1976年4月15日清晨,西长安街的树影在微风里轻轻摇曳,距离周恩来总理辞世整整九十八天。汽车悄无声息驶入中南海,车门打开,杨振宁快步下车,连眉梢都压着难掩的酸楚。
回国的手续前一晚才批复,但他不愿再等。自从1月8日听见广播里那句“周恩来同志因病医治无效”,这位在美国讲坛上惯以冷静著称的物理学家便忍住泪水埋头科研,却总被一句遗言拽回悲痛——“把骨灰交给祖国的大江大海”。那种决绝,像极了原子核裂变瞬间释放的巨量能量,让人胸口闷痛。

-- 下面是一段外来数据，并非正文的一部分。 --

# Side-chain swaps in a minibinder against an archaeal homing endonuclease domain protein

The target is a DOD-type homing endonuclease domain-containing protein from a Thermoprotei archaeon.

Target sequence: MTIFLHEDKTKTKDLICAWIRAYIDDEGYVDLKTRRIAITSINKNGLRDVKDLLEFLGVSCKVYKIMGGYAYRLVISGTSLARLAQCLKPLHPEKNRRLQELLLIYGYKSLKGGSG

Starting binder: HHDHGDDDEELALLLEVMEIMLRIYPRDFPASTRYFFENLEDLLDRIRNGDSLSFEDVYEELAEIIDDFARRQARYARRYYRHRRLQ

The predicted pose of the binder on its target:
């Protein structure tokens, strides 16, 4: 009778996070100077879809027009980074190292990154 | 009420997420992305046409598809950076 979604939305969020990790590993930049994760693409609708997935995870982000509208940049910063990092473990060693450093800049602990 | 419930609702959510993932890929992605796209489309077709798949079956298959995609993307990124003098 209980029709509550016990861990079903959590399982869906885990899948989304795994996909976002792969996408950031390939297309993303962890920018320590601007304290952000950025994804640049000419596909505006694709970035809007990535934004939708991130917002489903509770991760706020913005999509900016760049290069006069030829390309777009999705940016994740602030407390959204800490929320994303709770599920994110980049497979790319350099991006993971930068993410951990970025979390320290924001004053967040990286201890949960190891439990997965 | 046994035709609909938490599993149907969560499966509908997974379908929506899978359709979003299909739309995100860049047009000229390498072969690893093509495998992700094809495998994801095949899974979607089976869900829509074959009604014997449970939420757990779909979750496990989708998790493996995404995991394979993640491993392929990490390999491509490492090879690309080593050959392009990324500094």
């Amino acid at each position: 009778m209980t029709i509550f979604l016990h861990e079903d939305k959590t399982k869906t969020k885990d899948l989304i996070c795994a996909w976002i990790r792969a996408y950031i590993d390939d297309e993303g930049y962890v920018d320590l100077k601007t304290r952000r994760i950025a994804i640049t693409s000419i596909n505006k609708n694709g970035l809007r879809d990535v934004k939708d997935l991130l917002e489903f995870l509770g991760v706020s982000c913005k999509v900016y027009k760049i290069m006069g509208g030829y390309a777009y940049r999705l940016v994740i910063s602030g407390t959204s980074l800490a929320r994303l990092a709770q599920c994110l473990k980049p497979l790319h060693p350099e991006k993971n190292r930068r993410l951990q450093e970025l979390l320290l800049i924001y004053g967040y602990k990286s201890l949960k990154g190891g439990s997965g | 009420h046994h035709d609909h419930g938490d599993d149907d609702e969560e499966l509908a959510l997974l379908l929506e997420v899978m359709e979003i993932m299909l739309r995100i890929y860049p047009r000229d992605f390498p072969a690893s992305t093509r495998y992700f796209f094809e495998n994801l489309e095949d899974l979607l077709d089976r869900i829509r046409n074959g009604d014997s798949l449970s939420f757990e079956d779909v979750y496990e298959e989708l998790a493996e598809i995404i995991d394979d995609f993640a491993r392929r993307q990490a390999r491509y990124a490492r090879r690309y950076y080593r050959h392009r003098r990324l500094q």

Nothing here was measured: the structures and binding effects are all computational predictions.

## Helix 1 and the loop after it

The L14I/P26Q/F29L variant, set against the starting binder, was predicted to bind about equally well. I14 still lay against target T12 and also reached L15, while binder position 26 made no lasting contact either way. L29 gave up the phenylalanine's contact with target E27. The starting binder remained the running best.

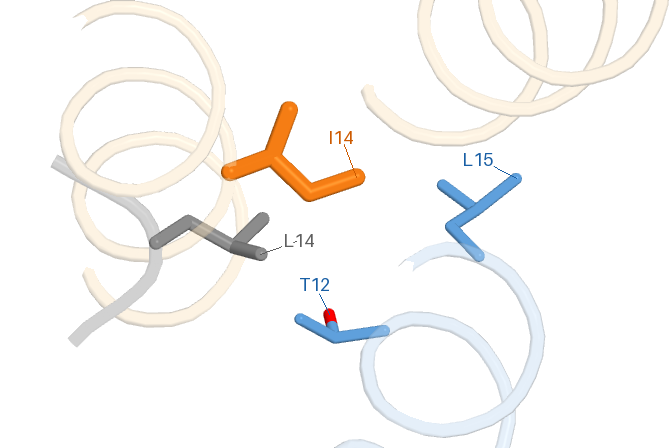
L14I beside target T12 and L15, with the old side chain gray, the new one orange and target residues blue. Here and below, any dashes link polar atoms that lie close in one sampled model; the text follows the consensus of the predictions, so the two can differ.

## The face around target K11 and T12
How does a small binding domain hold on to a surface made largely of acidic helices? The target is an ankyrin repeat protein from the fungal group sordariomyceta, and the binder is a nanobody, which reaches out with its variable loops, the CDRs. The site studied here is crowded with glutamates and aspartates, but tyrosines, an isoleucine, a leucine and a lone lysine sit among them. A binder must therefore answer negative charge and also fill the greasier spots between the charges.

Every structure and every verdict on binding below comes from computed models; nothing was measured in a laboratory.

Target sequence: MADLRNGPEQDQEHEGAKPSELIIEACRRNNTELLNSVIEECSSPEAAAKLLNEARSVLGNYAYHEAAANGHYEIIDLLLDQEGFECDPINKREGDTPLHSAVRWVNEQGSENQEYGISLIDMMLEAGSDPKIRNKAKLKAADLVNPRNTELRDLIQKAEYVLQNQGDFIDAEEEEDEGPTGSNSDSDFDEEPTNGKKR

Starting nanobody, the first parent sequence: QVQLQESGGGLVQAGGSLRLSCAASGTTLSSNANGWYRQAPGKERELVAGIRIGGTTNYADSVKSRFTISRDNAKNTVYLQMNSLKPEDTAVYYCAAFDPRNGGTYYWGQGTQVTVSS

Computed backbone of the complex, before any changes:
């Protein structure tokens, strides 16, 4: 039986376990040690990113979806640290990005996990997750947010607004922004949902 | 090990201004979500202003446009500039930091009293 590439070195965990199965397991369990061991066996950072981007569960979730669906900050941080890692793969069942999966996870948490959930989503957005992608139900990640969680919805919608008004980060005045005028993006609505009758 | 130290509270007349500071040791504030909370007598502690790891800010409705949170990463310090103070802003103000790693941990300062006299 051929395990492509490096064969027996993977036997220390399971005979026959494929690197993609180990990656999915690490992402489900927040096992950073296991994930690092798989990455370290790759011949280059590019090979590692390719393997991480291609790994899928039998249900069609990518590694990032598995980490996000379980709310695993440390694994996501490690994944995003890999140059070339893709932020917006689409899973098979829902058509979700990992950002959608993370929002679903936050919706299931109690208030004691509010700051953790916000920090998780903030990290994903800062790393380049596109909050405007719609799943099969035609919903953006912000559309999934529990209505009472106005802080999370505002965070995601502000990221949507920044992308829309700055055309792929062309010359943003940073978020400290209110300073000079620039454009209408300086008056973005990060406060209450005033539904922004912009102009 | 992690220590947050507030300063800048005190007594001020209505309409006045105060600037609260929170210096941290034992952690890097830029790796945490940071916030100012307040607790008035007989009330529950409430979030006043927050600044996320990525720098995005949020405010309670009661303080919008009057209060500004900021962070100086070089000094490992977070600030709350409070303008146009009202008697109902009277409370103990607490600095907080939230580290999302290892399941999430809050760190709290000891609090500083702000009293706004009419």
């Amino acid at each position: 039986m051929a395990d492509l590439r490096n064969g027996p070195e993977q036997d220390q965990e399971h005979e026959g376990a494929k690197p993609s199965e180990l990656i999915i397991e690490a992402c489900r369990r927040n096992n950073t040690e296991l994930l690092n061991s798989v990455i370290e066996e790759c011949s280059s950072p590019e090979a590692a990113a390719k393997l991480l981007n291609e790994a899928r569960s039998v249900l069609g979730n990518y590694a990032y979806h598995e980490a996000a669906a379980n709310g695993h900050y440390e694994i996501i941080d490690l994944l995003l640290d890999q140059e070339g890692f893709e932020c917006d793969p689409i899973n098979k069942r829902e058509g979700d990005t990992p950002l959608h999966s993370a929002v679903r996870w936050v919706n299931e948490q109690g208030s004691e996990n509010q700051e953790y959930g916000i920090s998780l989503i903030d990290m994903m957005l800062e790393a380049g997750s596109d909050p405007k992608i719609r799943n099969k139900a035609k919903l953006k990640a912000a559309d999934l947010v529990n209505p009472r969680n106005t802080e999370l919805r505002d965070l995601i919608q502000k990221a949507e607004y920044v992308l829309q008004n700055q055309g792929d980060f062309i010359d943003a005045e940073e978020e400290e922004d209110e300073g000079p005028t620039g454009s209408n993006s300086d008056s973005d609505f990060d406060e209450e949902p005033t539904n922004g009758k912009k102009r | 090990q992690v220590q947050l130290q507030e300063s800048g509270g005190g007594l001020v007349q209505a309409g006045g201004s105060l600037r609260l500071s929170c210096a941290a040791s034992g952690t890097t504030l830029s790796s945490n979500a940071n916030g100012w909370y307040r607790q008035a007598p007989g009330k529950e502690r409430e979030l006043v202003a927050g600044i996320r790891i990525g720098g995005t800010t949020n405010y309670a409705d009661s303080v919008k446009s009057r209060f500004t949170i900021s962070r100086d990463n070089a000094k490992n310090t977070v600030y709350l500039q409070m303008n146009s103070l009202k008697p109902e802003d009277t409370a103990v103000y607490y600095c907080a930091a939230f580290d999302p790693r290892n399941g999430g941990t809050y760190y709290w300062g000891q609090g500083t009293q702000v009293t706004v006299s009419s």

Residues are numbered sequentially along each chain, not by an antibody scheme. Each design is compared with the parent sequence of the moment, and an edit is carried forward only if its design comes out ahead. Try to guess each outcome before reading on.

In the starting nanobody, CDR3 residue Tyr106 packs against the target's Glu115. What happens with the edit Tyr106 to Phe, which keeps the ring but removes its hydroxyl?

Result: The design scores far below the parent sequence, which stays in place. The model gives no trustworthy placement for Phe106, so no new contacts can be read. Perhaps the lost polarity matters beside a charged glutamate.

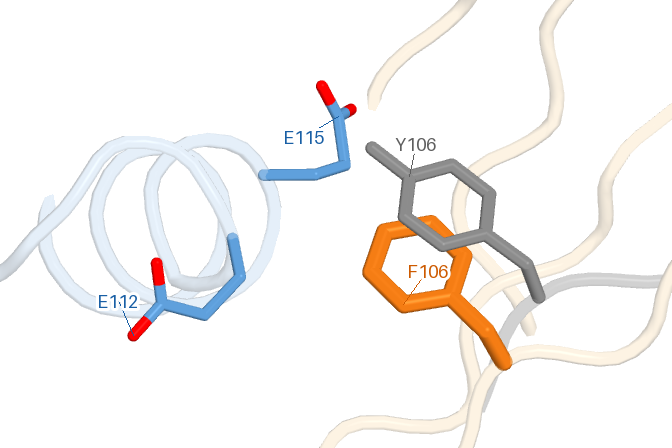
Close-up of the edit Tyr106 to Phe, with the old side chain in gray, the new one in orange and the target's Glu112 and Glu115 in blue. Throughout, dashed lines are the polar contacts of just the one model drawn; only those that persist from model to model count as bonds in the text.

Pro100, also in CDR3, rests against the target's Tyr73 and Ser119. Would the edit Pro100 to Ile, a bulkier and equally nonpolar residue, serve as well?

西花厅门口的迎客松依旧青翠,屋里却再无那个握手总是用左手、开口总先关心别人冷暖的老人。邓颖超面色憔悴却端庄,她的第一句话是一声轻叹:“总理这一辈子,最放心不下的,还是国家和科技。”杨振宁低头致意,随后才敢抬眼。
时间倒回到1971年盛夏。那年7月19日,他首次以美籍华人学者身份踏上北京机场,周恩来硬是抽出五个多小时,同他细谈美国大学机制与基础研究,笔记记满三页纸。散会时已近子夜,灯光映着老人银丝,杨振宁记得那双眼睛依旧有少年般的亮。

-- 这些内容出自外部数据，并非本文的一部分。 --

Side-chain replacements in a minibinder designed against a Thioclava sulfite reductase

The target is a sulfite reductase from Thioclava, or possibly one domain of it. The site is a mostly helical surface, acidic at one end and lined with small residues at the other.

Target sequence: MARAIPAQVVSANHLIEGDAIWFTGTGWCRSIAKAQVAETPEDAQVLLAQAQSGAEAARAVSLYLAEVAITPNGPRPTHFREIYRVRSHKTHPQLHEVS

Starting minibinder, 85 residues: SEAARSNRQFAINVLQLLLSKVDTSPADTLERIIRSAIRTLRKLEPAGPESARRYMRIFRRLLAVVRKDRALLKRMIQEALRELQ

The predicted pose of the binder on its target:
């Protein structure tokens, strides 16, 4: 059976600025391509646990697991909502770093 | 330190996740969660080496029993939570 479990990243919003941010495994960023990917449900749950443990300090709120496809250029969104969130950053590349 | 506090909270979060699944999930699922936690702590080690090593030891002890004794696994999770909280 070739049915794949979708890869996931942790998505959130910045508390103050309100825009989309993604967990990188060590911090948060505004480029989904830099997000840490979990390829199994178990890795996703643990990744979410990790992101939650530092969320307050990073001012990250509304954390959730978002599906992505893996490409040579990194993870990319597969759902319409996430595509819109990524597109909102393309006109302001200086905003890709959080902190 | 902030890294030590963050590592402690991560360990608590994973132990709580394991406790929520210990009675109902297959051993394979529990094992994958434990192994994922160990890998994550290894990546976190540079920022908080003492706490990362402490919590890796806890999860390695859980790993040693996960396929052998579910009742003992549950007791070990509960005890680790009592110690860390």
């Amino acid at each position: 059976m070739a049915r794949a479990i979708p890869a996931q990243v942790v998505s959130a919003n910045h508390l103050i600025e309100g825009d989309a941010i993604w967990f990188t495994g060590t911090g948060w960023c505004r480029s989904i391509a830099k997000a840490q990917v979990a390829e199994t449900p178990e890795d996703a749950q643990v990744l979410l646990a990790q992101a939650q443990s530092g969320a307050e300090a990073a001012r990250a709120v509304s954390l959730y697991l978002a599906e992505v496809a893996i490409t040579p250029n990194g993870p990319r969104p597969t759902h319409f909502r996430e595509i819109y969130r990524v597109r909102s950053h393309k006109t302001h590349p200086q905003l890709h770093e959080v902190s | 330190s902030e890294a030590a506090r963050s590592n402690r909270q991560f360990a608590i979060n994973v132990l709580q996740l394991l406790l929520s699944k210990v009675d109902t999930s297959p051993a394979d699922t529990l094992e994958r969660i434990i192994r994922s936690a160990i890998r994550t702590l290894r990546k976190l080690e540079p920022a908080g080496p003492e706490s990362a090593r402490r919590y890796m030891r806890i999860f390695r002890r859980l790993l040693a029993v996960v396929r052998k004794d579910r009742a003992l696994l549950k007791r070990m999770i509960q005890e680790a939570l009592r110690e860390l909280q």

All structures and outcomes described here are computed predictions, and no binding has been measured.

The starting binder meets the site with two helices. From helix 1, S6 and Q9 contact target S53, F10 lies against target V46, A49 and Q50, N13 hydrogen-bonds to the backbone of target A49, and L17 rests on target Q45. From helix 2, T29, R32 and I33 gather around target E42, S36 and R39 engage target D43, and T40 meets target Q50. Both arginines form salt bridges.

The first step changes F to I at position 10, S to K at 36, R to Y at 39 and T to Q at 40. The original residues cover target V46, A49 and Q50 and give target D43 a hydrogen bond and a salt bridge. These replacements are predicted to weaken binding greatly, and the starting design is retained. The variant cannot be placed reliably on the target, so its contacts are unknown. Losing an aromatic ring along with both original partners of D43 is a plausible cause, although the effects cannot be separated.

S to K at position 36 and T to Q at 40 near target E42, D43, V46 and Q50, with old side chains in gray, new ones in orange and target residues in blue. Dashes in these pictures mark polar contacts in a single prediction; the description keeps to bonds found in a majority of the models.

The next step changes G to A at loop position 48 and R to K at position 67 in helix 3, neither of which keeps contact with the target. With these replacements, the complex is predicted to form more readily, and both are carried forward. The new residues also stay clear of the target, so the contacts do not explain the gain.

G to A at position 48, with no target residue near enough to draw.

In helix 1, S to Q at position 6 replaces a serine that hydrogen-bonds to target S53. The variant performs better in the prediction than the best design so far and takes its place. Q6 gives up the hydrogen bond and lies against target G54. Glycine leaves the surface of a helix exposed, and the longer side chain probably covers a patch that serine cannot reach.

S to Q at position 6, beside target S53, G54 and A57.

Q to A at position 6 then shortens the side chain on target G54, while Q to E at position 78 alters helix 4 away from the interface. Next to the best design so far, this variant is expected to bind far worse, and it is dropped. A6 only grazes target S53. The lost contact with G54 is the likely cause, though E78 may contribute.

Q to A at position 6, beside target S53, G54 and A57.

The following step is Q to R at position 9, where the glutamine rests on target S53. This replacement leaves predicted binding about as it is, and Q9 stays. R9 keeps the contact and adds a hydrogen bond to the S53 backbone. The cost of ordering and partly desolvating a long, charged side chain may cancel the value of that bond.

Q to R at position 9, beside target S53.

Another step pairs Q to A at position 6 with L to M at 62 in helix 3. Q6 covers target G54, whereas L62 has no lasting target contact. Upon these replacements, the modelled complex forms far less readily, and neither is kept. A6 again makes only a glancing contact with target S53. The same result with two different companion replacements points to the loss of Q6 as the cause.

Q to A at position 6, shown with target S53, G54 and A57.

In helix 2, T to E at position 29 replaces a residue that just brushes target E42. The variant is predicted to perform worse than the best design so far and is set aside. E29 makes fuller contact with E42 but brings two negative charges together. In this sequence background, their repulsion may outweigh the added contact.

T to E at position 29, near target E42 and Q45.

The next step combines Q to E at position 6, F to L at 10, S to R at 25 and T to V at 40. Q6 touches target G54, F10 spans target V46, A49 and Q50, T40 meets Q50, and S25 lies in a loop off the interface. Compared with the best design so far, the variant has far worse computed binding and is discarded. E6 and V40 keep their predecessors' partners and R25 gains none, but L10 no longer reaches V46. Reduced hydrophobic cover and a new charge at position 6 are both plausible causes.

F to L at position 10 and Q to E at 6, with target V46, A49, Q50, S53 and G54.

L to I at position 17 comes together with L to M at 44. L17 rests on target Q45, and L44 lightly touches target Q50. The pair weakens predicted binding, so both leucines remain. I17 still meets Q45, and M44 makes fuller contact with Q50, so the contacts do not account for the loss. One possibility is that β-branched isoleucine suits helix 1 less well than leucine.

接下来的几年,中美关系解冻,杨振宁几乎年年往返。他带回国外高校实验室图纸,也把“两弹一星”捷报写成英文本刊文章,让世界了解中国科学的脊梁。每回来北京,周恩来总不厌其烦地问:“年轻人心里在想什么?经费够不够?该怎么留住人?”他把科研当成国运,连手术前还要叮嘱医护“把外事文件送来”。
1974年春,外人已经能看出总理气色大不如前。那年3月,他在钓鱼台召见美籍华人学者代表团,桌上备了一壶温热麦片粥,勉强喝几口就递回托盘。可一听杨振宁建议“设立国家级科研基金”,他马上拿笔圈点,随后交给身边秘书:务必转呈政治局。

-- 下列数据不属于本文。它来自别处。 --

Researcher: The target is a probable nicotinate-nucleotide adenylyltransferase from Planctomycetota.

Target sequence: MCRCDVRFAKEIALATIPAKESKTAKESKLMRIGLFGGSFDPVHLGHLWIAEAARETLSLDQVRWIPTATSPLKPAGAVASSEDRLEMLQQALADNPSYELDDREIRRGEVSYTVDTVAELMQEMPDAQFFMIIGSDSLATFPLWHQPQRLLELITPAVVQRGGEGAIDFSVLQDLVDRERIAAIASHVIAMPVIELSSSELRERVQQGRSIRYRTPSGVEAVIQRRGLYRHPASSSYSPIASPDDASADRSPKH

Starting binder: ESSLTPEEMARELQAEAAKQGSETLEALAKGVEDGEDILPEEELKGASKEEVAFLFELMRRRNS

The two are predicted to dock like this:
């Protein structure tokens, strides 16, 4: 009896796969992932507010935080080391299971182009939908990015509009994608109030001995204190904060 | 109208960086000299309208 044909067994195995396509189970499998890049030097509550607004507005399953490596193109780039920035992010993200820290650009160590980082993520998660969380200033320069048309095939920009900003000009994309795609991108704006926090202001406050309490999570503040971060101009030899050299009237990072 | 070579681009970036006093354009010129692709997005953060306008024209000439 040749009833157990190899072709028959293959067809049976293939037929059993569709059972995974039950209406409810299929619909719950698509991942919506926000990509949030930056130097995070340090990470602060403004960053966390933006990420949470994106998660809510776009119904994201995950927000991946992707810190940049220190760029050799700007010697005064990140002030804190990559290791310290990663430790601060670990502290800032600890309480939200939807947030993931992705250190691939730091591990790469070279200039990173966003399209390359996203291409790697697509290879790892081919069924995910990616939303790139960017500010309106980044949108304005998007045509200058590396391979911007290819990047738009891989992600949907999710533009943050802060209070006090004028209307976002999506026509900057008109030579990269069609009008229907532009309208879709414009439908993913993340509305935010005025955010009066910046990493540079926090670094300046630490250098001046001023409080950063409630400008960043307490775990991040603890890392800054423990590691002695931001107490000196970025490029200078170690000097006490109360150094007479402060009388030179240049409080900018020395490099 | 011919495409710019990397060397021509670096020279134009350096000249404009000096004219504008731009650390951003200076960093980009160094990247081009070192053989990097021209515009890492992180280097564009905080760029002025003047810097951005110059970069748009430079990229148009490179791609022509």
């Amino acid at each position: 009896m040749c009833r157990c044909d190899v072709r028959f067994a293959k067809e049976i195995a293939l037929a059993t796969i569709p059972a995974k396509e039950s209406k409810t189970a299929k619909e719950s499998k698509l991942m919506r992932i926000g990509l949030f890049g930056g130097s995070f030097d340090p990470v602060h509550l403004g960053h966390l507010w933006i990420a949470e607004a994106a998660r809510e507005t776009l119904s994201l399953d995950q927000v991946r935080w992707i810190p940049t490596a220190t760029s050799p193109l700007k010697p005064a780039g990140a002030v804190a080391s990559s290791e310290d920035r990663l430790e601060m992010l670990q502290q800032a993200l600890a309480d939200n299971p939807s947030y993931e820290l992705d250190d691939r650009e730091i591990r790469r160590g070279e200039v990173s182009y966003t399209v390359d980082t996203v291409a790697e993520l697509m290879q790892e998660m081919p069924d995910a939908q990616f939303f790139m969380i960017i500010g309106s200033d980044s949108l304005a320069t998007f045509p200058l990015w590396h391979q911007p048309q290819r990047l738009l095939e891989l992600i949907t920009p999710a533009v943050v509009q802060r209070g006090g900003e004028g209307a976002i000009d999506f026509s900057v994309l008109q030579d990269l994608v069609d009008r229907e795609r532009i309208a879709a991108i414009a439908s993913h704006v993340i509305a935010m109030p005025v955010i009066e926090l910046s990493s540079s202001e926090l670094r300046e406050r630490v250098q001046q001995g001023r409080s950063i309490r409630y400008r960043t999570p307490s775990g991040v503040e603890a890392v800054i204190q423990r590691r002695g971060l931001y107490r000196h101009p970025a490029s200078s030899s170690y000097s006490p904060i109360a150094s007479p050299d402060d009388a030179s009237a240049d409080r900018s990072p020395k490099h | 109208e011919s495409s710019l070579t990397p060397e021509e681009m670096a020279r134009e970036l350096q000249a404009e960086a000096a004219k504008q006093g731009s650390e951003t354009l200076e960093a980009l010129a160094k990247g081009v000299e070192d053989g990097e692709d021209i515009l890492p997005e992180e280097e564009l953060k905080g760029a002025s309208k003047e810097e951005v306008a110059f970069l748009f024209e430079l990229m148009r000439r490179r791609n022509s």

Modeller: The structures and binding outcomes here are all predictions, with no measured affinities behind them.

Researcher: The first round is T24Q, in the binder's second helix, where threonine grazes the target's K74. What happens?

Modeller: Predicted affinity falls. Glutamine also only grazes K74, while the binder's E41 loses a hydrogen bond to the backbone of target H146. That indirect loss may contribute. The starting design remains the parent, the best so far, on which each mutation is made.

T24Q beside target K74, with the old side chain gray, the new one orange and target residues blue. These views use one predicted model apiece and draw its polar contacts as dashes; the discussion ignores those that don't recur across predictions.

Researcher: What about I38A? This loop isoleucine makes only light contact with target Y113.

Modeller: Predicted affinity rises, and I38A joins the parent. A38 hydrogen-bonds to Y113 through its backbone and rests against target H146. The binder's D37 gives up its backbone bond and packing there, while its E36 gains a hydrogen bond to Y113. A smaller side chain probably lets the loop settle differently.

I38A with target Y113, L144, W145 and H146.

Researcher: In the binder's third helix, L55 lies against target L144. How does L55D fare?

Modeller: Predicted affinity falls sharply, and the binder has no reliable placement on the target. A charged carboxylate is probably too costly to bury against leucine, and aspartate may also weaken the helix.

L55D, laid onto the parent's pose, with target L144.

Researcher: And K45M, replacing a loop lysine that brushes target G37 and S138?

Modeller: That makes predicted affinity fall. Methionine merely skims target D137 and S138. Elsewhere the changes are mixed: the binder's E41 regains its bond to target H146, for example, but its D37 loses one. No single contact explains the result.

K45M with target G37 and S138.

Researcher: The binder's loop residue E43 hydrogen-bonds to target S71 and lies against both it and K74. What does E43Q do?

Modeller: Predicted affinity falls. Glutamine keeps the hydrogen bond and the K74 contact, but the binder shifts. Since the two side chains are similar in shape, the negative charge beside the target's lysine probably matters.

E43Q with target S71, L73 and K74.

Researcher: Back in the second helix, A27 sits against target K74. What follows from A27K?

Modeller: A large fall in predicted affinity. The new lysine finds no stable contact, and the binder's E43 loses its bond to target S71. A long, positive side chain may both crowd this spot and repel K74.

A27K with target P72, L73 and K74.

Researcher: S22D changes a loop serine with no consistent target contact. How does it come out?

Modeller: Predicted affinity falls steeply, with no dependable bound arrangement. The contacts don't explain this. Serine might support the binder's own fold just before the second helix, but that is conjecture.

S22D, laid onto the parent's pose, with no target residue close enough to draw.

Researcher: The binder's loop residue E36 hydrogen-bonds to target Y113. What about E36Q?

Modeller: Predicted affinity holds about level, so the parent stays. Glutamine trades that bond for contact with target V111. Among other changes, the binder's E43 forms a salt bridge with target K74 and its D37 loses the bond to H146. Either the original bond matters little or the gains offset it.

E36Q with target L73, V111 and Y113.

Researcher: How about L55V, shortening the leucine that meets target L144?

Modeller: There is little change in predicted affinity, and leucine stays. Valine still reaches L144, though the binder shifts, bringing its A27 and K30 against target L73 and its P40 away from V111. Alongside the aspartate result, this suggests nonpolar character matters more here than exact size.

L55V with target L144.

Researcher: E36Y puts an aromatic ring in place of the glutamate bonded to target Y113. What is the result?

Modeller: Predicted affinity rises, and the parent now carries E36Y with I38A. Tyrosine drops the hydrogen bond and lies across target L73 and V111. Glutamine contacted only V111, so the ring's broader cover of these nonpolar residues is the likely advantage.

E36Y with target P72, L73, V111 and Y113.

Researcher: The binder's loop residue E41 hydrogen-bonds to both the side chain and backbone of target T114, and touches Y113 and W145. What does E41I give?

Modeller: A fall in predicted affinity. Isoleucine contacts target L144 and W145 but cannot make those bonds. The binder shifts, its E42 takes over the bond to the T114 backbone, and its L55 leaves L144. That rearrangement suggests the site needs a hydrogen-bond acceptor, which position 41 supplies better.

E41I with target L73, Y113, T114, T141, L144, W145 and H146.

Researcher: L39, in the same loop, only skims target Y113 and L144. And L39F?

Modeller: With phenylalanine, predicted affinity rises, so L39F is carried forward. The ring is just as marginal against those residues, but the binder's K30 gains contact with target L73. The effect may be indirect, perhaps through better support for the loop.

到1975年末,病榻上的周恩来仍要求听每日简报。医生吴阶平多次劝他少讲话,他摇头:“我若少说一句,工作就慢一步。”幕僚们见他深夜仍在签批文件,心里说不出的酸。那一年,全国会议多达百余场,他不是在主席台上,就是躺在病床前的折叠椅上听汇报。
1月15日的追悼会,人民大会堂黑纱垂地。邓小平哽咽宣读悼词:“周恩来同志的心脏停止了跳动……”话音未落,礼堂如雷的哭声击碎了墙壁般的沉默。长安街十里送行,老兵捶胸,小贩下跪,汽笛同鸣,仿佛全城在呼号那一声“总理”。
杨振宁赶不回,只能守着短波收音机。他对夫人说:“共和国今天少了一颗定海神针。”说完脱帽起身,向着收音机的方向长久鞠躬。
今天的西花厅,旧物俱在:藤椅搁着那把芭蕉扇,茶几上的玻璃罩下压着褪色的便条纸。厚厚的笔记本摊开,字迹遒劲,却再无人续写。杨振宁捧起那支熟悉的钢笔,指尖微颤,“周总理把一生都写进了这里。”他说完这句,声音像被什么堵住。
“杨先生,总理最盼你们常回来看看。”邓颖超努力让语气平和,可泪水还是在眼眶里打转。杨振宁转身,朝她深深鞠了一躬,“如果祖国需要,我随时归来。”这一句掷地有声,却带着明显的哽咽。屋内的工作人员原本已经擦干眼泪,可闻言还是红了眼圈。
当晚,北京的小雨一直下到深夜。灯光映在湿漉漉的青石板上,映出斑驳的倒影。杨振宁走出西花厅,回望那扇低调的朱漆门。周恩来不在了,可关于科学、关于未来的那场五小时长谈仍在耳边回响,仿佛催促后来者继续奔跑。
几十年过去,密云水库的水面依旧波光粼粼,黄河依旧奔涌入海。人们隔着时空回想那个雨夜,回想西花厅里那抹强忍悲恸的背影,总会生出同一个念头:家国天下四字,看似沉重,却有人用一生挑起,然后把一切交还土地与江河。